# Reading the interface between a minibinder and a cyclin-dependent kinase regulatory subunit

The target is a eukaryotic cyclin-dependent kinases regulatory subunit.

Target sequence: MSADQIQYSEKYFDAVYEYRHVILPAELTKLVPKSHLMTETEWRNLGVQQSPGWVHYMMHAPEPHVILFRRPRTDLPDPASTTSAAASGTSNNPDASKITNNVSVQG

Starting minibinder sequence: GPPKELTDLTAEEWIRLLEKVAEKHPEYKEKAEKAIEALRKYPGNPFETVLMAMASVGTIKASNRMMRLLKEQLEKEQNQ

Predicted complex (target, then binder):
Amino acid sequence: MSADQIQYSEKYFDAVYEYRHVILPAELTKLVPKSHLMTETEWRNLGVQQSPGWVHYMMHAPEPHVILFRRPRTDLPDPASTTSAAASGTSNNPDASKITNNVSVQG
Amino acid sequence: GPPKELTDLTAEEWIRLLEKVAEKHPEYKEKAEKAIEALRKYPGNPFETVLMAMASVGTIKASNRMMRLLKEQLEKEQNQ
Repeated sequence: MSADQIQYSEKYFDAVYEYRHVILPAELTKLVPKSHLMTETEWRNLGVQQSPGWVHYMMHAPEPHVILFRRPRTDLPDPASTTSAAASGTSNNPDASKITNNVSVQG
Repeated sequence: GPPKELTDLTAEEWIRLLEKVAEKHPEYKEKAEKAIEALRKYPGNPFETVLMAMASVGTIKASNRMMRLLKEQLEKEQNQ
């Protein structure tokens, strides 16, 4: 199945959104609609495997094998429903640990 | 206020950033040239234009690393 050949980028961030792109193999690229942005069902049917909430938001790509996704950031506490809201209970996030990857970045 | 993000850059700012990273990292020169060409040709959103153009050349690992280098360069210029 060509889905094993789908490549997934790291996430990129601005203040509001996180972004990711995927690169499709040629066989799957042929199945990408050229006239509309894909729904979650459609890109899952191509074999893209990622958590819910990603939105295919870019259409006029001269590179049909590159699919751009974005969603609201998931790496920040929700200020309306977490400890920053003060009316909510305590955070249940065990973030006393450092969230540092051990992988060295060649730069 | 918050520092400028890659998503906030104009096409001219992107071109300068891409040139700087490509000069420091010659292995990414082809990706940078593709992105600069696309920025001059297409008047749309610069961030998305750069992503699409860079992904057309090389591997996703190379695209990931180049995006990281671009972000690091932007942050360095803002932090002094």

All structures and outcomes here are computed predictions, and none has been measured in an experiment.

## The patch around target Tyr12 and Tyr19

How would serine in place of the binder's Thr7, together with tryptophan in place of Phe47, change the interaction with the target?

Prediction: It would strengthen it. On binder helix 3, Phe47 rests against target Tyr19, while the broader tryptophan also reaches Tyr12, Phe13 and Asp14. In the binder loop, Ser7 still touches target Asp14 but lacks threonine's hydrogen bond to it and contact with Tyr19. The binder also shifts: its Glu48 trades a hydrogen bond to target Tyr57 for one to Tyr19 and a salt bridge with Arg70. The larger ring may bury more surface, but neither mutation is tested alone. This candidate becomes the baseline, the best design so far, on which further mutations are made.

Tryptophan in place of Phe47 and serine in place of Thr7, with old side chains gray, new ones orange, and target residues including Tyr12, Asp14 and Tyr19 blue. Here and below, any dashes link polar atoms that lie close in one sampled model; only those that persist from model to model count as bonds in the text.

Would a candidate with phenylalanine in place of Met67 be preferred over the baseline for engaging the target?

[Task statement] Retype each line above with no alterations.

[Task solution]
# Reading the interface between a minibinder and a cyclin-dependent kinase regulatory subunit

The target is a eukaryotic cyclin-dependent kinases regulatory subunit.

Target sequence: MSADQIQYSEKYFDAVYEYRHVILPAELTKLVPKSHLMTETEWRNLGVQQSPGWVHYMMHAPEPHVILFRRPRTDLPDPASTTSAAASGTSNNPDASKITNNVSVQG

Starting minibinder sequence: GPPKELTDLTAEEWIRLLEKVAEKHPEYKEKAEKAIEALRKYPGNPFETVLMAMASVGTIKASNRMMRLLKEQLEKEQNQ

Predicted complex (target, then binder):
Amino acid sequence: MSADQIQYSEKYFDAVYEYRHVILPAELTKLVPKSHLMTETEWRNLGVQQSPGWVHYMMHAPEPHVILFRRPRTDLPDPASTTSAAASGTSNNPDASKITNNVSVQG
Amino acid sequence: GPPKELTDLTAEEWIRLLEKVAEKHPEYKEKAEKAIEALRKYPGNPFETVLMAMASVGTIKASNRMMRLLKEQLEKEQNQ
Repeated sequence: MSADQIQYSEKYFDAVYEYRHVILPAELTKLVPKSHLMTETEWRNLGVQQSPGWVHYMMHAPEPHVILFRRPRTDLPDPASTTSAAASGTSNNPDASKITNNVSVQG
Repeated sequence: GPPKELTDLTAEEWIRLLEKVAEKHPEYKEKAEKAIEALRKYPGNPFETVLMAMASVGTIKASNRMMRLLKEQLEKEQNQ
């Protein structure tokens, strides 16, 4: 199945959104609609495997094998429903640990 | 206020950033040239234009690393 050949980028961030792109193999690229942005069902049917909430938001790509996704950031506490809201209970996030990857970045 | 993000850059700012990273990292020169060409040709959103153009050349690992280098360069210029 060509889905094993789908490549997934790291996430990129601005203040509001996180972004990711995927690169499709040629066989799957042929199945990408050229006239509309894909729904979650459609890109899952191509074999893209990622958590819910990603939105295919870019259409006029001269590179049909590159699919751009974005969603609201998931790496920040929700200020309306977490400890920053003060009316909510305590955070249940065990973030006393450092969230540092051990992988060295060649730069 | 918050520092400028890659998503906030104009096409001219992107071109300068891409040139700087490509000069420091010659292995990414082809990706940078593709992105600069696309920025001059297409008047749309610069961030998305750069992503699409860079992904057309090389591997996703190379695209990931180049995006990281671009972000690091932007942050360095803002932090002094």

All structures and outcomes here are computed predictions, and none has been measured in an experiment.

## The patch around target Tyr12 and Tyr19

How would serine in place of the binder's Thr7, together with tryptophan in place of Phe47, change the interaction with the target?

Prediction: It would strengthen it. On binder helix 3, Phe47 rests against target Tyr19, while the broader tryptophan also reaches Tyr12, Phe13 and Asp14. In the binder loop, Ser7 still touches target Asp14 but lacks threonine's hydrogen bond to it and contact with Tyr19. The binder also shifts: its Glu48 trades a hydrogen bond to target Tyr57 for one to Tyr19 and a salt bridge with Arg70. The larger ring may bury more surface, but neither mutation is tested alone. This candidate becomes the baseline, the best design so far, on which further mutations are made.

Tryptophan in place of Phe47 and serine in place of Thr7, with old side chains gray, new ones orange, and target residues including Tyr12, Asp14 and Tyr19 blue. Here and below, any dashes link polar atoms that lie close in one sampled model; only those that persist from model to model count as bonds in the text.

Would a candidate with phenylalanine in place of Met67 be preferred over the baseline for engaging the target?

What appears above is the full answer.